Reasoning by the Bombay High Court to declare constitutionality
- Power is vested in the hands of the state governments to increase reservation beyond the ceiling limit of 50% in extraordinary circumstances.
- Based on factual data, the reports announced by the Gaikwad Commission it was justified that Marathas were a socially and economically backward class who deserved reservation under the extraordinary circumstances permit, exceeding ceiling limit.
- The State Government did not explicitly overrule any court order, thus it did not intrude on judicial power. By quashing the 2014 Ordinance and Act, it simply eliminated the foundation for the Court’s previous order.
- The Act was valid under Article 14 too, since it provided exclusivity to the Marathas, who were a newly identified socially backward class.
- The 102nd Constitution (Amendment) Act of 2018 does not limit state legislatures’ ability to implement Articles 15(4) and 16(4) of the Constitution through a fair and sufficiently effective Commission.
Questions raised by the Constitutional bench of the Supreme Court
- Whether a larger bench needed to preside over and reconsider the judgement declared in the case of Indra Sawhney v. Union of India in order to take cognizance of whether or not new amendments were needed on the basis of changed social dynamics [1992 Suppl. (3) SCC 217] ?
- Whether the Reservation of the Maharashtra State for Socially and Educationally Backward Classes (SEBC) Act, 2018, as amended in 2019, granting 12 percent and 13 percent social reservation to the Maratha community in addition to 50 percent social reservation is covered by exceptional circumstances, as it was decided in the case of the constitutional bench in the Indra Sawhney case?

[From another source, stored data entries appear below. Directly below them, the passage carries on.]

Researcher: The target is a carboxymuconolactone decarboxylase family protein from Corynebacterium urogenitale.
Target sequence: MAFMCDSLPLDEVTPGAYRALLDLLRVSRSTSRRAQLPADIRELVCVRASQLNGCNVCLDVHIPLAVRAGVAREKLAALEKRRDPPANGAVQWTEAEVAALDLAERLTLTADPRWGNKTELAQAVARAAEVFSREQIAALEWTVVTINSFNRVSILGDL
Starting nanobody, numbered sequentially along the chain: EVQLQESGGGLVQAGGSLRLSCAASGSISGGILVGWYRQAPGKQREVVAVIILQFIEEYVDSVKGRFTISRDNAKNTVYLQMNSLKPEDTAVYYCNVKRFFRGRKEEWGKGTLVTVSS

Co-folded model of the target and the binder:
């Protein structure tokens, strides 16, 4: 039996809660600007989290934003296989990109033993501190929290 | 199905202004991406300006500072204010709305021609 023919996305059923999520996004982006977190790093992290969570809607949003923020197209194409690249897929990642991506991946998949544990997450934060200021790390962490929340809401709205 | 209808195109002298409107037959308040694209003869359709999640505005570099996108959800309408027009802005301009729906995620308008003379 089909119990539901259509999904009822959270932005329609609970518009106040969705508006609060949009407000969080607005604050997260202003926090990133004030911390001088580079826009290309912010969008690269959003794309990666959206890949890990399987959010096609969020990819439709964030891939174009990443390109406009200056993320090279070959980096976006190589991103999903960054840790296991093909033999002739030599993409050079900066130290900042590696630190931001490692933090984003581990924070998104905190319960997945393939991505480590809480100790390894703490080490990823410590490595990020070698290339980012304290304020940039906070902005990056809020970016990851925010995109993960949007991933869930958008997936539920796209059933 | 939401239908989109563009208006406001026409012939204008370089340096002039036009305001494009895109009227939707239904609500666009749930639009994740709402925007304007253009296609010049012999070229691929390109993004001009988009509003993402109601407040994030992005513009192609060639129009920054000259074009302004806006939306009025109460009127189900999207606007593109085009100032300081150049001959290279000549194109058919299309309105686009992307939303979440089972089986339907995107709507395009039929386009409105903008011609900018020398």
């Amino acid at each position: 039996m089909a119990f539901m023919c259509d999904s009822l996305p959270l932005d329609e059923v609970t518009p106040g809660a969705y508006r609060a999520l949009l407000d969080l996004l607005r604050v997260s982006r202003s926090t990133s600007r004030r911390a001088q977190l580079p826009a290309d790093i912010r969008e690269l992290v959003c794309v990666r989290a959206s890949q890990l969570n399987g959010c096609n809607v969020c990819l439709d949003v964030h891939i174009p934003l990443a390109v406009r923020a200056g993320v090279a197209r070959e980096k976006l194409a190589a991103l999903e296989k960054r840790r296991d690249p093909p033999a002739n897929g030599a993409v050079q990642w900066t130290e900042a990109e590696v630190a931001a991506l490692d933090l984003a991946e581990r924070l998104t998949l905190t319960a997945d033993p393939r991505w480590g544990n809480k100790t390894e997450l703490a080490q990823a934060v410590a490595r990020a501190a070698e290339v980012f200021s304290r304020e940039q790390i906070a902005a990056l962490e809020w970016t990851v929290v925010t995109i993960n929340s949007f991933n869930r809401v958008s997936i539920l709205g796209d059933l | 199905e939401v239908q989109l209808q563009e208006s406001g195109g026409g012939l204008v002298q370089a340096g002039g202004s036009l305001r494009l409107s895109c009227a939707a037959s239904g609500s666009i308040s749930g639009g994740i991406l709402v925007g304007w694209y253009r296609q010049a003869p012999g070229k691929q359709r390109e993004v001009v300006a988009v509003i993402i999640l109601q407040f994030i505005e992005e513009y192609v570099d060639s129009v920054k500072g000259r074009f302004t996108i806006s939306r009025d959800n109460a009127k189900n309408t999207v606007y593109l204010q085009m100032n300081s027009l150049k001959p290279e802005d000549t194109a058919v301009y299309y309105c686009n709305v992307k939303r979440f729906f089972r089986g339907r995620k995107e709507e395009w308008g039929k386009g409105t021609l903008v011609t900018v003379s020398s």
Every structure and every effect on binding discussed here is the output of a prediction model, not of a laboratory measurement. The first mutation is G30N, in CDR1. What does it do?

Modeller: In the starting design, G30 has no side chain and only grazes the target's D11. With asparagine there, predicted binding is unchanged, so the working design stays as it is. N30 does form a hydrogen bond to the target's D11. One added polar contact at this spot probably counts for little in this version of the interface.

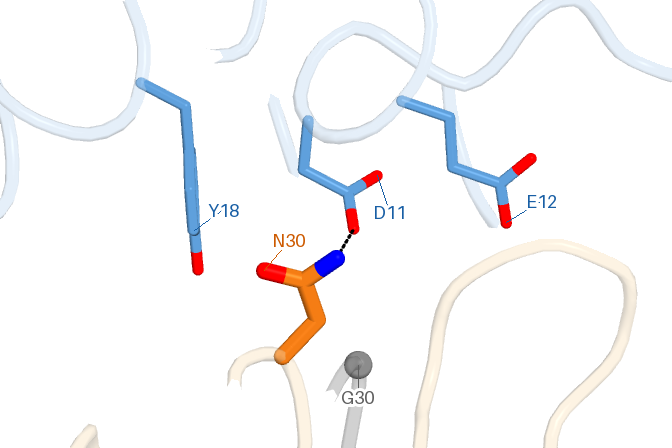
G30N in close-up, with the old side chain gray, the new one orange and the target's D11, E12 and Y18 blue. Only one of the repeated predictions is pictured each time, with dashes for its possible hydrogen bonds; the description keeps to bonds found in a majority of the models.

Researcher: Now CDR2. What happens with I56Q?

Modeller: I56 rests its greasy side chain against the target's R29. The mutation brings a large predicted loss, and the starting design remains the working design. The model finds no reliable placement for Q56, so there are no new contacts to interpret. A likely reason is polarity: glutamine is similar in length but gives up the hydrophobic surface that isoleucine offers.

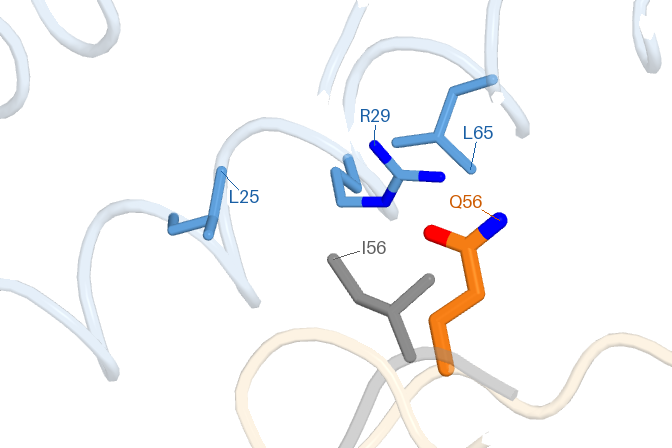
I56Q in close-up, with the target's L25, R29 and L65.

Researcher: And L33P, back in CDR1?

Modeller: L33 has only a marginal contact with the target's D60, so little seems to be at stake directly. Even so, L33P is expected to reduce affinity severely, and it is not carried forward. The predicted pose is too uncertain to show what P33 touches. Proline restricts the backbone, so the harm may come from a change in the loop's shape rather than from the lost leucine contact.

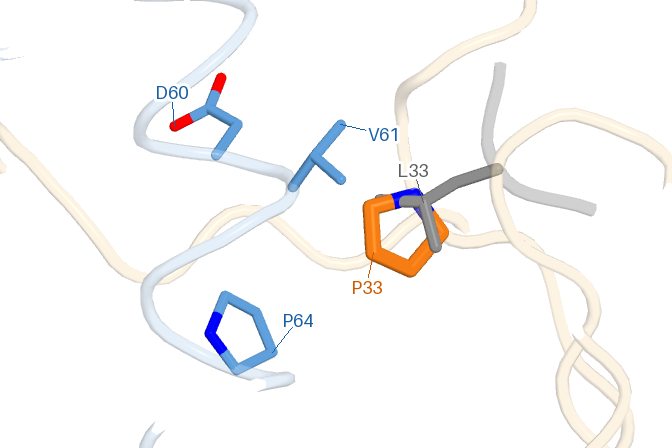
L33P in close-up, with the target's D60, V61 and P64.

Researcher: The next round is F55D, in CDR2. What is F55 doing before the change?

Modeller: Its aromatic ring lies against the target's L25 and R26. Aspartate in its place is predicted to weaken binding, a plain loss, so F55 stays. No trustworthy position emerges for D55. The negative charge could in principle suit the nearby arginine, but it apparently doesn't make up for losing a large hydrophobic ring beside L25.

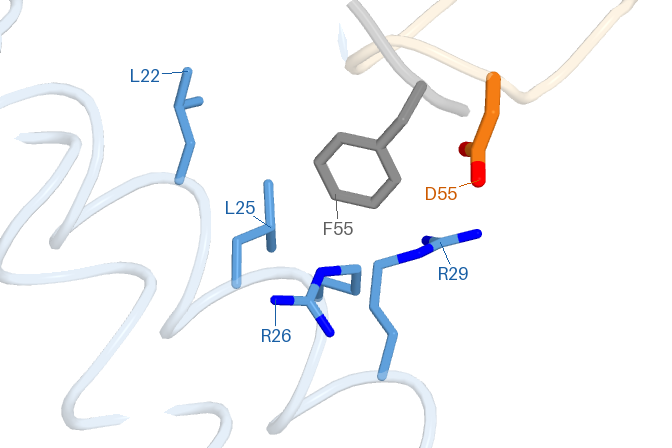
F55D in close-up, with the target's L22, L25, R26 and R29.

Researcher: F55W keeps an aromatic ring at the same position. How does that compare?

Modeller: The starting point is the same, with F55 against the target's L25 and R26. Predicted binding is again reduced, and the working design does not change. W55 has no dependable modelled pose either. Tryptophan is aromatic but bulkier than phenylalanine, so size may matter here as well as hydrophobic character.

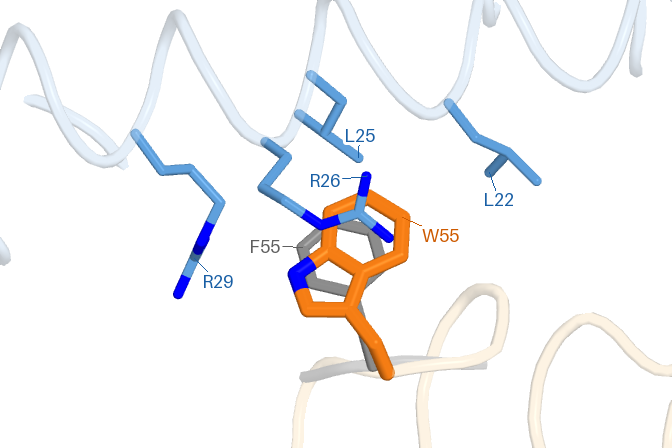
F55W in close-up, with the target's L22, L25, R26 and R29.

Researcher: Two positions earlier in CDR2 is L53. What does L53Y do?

- Whether any case of extraordinary situation and exceptional circumstances has been made out by the state which decides that the facts stated by the Gaikwad commission can be co-related to the Indra Sawhney case?
- Whether the state government is barred under the 102nd Amendment of the Constitution to pass laws identifying socially and economically disadvantaged groups and imposing benefits on them under its enabling power?
- Whether these state powers under Articles 15(4) and 16(4) are in any way abridged by Article 342(A) which is to be read with the Constitution’s Article 366(26c)?
- Whether Article 342A of the Constitution deprives states of their ability to regulate or categorize “any backward class of citizens” and thus has an impact on India’s federal policy and structure?
Hence, with these given questions raised, the Supreme Court decided and pronounced that the said provisions granted to the Maratha community violated the Right to Equality provided to the citizens of India under Article 14 of the Indian Constitution. With the same, all provisions provided to the Marathas under the Socially and Educationally Backward Class (SEBC) category were pronounced withheld, which has led to all the recent backlash that has erupted across the Maratha community.